International Business Machines (NYSE: IBM) appeared on my bullish scan the other night due to the stochastic lines making a bullish crossover. At first glance, I didn’t think the setup looked all that great, but then I noticed how the previous crossovers that occurred on the daily chart with the readings in oversold territory had produced some pretty decent gains over the last nine months. As you can see, three of the last four prior to the one that occurred on Friday have produced a gain of 8.5% or more.
The weekly chart shows that the stock is oversold based on the weekly stochastic readings as well, in fact it is the most oversold it has been since last summer. IBM stock has been trending downward since March of 2013 and due to this trend, the 13-week and 52-week moving averages have both made a bearish crossover of the 104-week moving average.

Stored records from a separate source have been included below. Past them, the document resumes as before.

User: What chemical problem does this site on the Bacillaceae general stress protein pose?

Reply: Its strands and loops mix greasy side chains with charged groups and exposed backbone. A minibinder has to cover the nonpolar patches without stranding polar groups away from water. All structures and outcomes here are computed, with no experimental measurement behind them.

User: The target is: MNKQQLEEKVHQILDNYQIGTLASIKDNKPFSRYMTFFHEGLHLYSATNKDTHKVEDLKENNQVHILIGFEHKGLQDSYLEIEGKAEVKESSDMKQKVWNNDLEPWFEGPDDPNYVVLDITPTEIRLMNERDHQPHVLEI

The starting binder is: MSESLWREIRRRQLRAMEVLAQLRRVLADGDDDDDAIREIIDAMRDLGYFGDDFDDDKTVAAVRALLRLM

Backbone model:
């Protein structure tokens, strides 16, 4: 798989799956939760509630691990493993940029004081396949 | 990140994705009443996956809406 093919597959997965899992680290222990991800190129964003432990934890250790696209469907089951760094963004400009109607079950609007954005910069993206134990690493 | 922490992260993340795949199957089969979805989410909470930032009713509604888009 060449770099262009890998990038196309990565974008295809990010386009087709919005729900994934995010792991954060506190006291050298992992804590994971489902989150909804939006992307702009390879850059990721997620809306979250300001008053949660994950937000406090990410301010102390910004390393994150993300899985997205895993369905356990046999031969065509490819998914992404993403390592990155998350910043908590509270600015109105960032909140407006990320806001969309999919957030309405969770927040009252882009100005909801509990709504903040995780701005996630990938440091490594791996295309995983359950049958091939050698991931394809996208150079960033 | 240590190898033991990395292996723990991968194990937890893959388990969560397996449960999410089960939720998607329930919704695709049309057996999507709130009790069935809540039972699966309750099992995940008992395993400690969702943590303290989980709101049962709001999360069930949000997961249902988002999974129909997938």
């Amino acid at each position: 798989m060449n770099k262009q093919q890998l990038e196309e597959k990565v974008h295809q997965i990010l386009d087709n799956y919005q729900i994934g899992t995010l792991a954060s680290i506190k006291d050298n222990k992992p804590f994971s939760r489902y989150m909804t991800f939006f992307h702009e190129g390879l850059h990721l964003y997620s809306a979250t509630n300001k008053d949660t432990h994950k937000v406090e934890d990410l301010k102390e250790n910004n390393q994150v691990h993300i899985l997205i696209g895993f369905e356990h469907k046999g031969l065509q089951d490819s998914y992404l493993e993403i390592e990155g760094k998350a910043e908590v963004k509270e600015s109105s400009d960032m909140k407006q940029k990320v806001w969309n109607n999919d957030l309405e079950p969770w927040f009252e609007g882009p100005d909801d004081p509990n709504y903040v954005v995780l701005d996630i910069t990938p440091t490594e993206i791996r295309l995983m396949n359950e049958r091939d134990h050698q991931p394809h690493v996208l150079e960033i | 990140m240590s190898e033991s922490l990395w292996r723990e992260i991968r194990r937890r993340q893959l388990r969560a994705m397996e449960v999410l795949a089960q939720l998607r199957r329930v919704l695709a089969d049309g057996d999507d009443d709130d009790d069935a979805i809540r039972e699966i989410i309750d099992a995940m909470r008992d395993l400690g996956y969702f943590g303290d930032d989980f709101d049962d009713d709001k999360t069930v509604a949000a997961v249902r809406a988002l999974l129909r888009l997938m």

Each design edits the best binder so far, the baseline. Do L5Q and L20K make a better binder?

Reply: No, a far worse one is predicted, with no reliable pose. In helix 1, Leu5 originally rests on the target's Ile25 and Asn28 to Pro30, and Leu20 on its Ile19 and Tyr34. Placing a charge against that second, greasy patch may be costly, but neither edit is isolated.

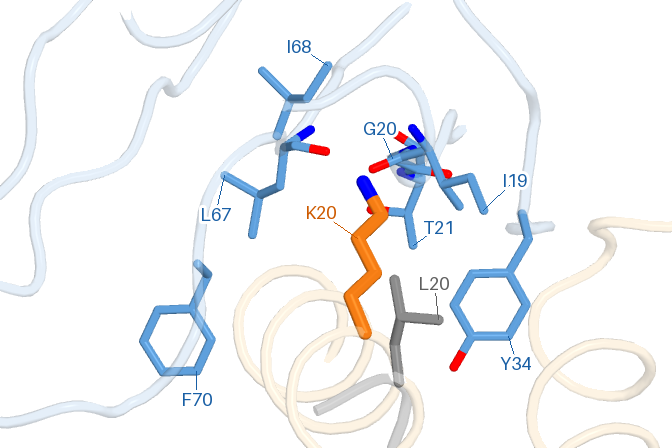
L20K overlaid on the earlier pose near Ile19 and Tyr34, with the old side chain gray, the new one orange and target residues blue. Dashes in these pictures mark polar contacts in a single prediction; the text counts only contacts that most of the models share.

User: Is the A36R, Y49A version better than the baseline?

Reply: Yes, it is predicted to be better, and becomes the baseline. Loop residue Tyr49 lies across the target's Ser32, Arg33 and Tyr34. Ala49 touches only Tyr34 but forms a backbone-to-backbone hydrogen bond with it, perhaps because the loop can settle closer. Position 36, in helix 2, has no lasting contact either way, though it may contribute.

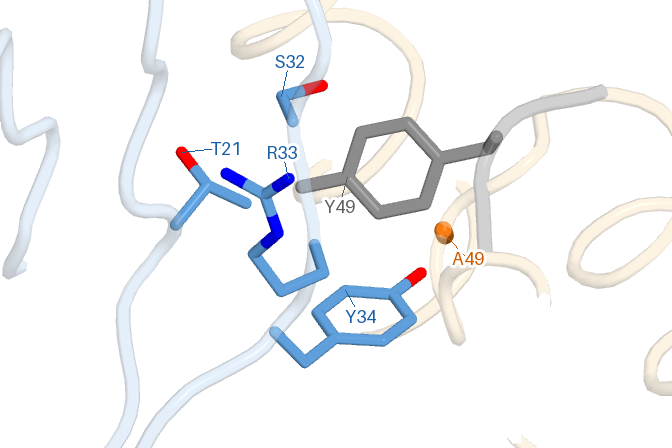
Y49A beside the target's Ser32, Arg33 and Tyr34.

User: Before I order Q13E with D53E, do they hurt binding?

It is also worth noting that IBM has tremendous support at the $170 level after the stock hit the level three times from October through February. If you were looking to buy the stock at a lower level, the $170 area would seem to be the optimal point to buy the stock.
Looking at the sentiment toward IBM, I am amazed that such a blue-chip company could have so much bearish sentiment toward it. The short-interest ratio is currently at 8.5 and the put/call ratio is higher than 87% of the readings from the past year. Even the analysts are down on the company with only four “buy” ratings compared to 20 “hold” ratings and two “sell” ratings.
Given the bearish sentiment, you might expect the fundamentals for IBM stock to be terrible, but they aren’t as bad as I expected. The average EPS growth rate over the last three years is 10%- not great, but not terrible either. The company’s Return on Equity is rather impressive at 86.2%. There are a number of companies that would to have an ROE as high as IBM.
I think there are two ways to play IBM right now. If you are a short-term trader, you could buy the stock here and look for a 10-15% gain over the next month or two. That outlook is based on the daily stochastic crossover and the way the stock has performed in the past when such an event has occurred. The negative sentiment is a secondary driver behind that outlook.
The second way to play IBM stock is more for the long-term investor. In this instance, I would wait to buy the stock down at the $170 level and then look to hold it for at least six to nine months. Should the stock start rallying, the sentiment will shift and drive the stock higher. If you like to use options, you could even sell puts down at the $170 level and collect the premiums. If the stock drops down there and the stock gets put to you, you are getting the stock at the price you wanted all along.